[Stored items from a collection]

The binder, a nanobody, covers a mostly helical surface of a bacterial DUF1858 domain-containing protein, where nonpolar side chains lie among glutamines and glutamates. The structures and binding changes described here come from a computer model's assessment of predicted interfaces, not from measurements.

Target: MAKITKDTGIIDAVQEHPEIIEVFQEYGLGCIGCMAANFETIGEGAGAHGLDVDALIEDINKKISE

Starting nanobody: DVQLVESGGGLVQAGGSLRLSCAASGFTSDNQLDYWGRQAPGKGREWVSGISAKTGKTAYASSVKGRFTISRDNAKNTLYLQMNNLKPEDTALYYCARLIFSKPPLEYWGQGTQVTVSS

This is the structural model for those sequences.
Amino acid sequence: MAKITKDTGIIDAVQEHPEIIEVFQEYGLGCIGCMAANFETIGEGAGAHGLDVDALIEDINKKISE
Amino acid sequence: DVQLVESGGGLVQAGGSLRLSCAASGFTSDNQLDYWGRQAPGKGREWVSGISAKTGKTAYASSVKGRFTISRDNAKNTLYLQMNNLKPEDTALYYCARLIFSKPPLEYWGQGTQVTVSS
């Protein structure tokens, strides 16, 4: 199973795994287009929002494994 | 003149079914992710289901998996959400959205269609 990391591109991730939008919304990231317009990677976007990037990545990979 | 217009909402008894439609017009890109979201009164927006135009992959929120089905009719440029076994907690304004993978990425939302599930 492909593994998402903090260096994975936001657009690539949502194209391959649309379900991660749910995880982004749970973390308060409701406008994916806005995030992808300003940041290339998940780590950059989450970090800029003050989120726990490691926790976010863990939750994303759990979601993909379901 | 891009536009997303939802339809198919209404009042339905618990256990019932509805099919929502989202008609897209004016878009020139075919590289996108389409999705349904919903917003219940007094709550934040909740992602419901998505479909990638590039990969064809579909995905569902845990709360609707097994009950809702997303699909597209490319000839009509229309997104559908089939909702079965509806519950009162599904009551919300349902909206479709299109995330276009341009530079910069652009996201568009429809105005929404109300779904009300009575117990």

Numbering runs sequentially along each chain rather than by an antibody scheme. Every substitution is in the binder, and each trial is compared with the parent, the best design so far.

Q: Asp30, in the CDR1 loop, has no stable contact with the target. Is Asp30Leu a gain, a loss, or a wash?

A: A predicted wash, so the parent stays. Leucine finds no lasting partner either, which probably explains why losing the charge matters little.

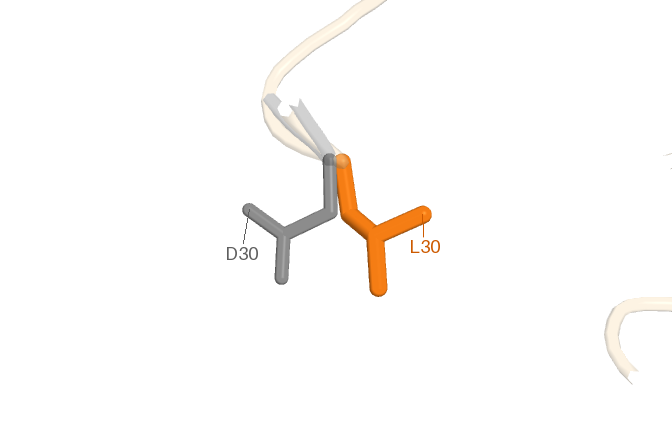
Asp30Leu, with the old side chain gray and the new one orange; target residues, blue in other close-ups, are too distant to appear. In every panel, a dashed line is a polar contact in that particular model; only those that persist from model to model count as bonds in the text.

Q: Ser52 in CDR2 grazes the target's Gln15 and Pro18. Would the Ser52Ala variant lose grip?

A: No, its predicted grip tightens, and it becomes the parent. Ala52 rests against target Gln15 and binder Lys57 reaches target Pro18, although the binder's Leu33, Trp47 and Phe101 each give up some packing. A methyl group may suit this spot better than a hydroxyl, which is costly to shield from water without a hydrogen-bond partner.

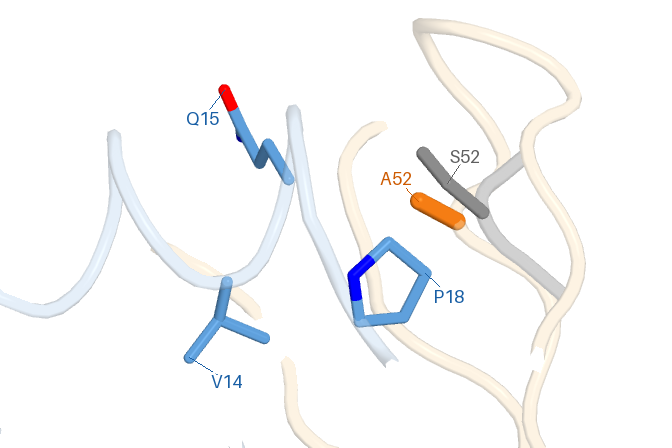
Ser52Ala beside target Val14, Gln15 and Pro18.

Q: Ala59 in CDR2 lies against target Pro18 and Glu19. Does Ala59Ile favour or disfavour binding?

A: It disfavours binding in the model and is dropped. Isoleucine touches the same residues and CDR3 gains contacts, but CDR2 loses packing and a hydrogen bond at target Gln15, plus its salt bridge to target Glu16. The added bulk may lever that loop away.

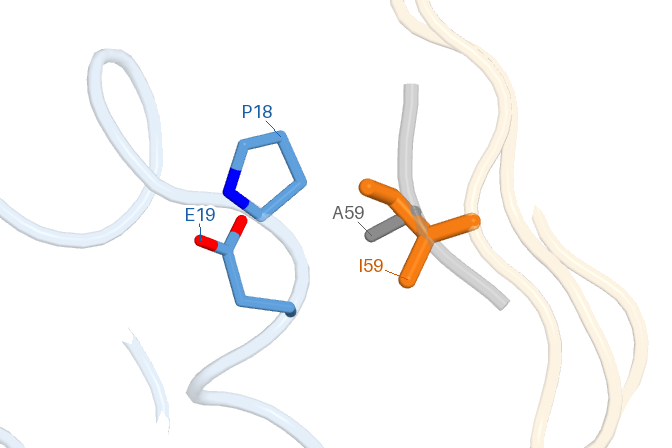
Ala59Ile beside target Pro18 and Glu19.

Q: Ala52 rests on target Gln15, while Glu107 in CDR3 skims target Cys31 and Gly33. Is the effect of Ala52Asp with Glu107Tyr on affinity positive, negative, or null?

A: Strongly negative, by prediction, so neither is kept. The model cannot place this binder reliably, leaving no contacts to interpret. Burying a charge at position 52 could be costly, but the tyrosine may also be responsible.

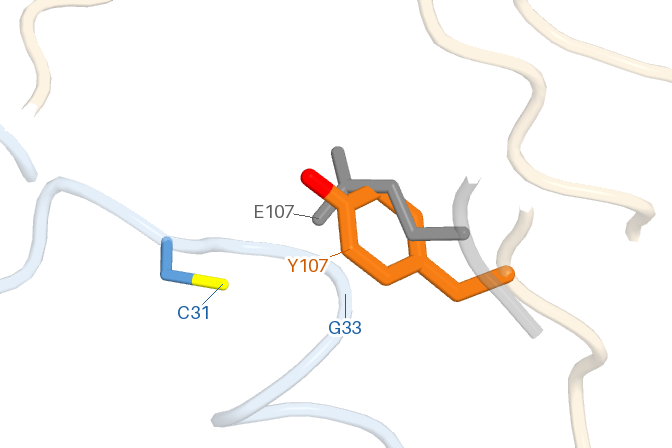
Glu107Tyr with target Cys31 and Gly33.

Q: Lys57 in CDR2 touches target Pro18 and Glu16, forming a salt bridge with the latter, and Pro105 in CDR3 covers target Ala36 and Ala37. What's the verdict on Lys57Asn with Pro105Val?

WHAT IS REQUIRED
Every line above that has the string "grip" needs to be copied.

OUTPUT FOR THIS EXERCISE
Q: Ser52 in CDR2 grazes the target's Gln15 and Pro18. Would the Ser52Ala variant lose grip?
A: No, its predicted grip tightens, and it becomes the parent. Ala52 rests against target Gln15 and binder Lys57 reaches target Pro18, although the binder's Leu33, Trp47 and Phe101 each give up some packing. A methyl group may suit this spot better than a hydroxyl, which is costly to shield from water without a hydrogen-bond partner.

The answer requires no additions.